As Steyn notes with a wince and a groan, how depressingly far we’d fallen by the time Bathhouse Barry decreed that NASA would make “Muslim outreach” its top priority, so as to make sure the Muzzrats would feel better about their grotesquely exaggerated “achievements” in mathematics and science 800 and some-odd years ago. The sad, sorry denouement:
It’s easy to laugh at the likes of Abu Hamza, although not as easy as it should be, not in Europe and Canada, where the state is eager to haul you into court for “Islamophobia”. But the laugh’s on us. Nasa is the government agency whose acronym was known around the planet, to every child who looked up at the stars and wondered what technological marvels the space age would have produced by the time he was out of short pants. Now the starry-eyed moppets are graying boomers, and the agency that symbolized man’s reach for the skies has transformed itself into a self-esteem boosterism operation. Is there an accompanying book – Muslims Are from Mars, Infidels Are from Venus?

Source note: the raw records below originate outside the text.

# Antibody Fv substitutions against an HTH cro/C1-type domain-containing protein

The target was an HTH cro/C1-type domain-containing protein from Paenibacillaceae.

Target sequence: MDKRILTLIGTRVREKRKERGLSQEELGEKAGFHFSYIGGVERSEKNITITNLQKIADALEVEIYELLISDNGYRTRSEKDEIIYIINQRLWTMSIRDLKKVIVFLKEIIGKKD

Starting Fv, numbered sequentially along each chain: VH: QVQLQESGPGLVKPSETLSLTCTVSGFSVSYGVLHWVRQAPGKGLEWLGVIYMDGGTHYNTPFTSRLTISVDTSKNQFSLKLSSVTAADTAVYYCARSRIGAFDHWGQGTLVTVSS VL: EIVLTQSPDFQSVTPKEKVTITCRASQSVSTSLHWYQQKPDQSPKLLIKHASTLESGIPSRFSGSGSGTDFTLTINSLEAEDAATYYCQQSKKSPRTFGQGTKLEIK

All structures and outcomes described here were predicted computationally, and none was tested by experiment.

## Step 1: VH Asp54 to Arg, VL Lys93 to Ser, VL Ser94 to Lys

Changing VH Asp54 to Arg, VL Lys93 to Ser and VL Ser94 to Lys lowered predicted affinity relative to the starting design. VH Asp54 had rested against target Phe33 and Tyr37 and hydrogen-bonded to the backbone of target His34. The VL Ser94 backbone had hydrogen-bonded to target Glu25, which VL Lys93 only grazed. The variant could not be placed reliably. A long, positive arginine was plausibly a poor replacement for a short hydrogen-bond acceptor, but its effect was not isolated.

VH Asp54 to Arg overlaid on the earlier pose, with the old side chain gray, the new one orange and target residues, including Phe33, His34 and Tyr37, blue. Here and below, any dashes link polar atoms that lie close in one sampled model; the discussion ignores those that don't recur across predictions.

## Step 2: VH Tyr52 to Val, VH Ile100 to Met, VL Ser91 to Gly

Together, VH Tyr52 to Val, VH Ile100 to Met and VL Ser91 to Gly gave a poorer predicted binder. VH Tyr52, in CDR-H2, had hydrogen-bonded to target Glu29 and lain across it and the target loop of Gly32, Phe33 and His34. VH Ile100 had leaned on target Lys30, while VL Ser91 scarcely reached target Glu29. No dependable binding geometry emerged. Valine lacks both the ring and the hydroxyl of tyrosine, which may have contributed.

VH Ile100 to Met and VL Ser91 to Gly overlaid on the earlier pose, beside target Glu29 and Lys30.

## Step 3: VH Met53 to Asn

There’s your American decline right there: From out-of-this-world to out-of-our-minds, an increasingly unmanned flight from real, historic technological accomplishment to unreal, ahistorical therapeutic touchy-feely multiculti.
So we can’t go to the moon. And, by the time you factor in getting to the airport to do the shoeless shuffle and the enhanced patdown, flying to London takes longer than it did in 1960. If they were trying to build the transcontinental railroad now, they’d be spending the first three decades on the environmental-impact study and hammering in the Golden Spike to celebrate the point at which the Feasibility Commission’s expansion up from the fifth floor met the Zoning Board’s expansion down from the twelfth floor.
And there you have it: the Überstate’s metastasization into the strangling, all-powerful Gorgon it has now become was well under way back in Kennedy’s day, but America still had stones enough to make it to the moon and back repeatedly even so. Now, under the aegis of senile old Pedo Jaux and encumbered by a federal bureaucracy so stupendously vast it can’t even figure out how many people “work” for it? Sorry, but we lost that mojo long, long ago. Unless Elon Musk is involved, I’ll believe it when I see it.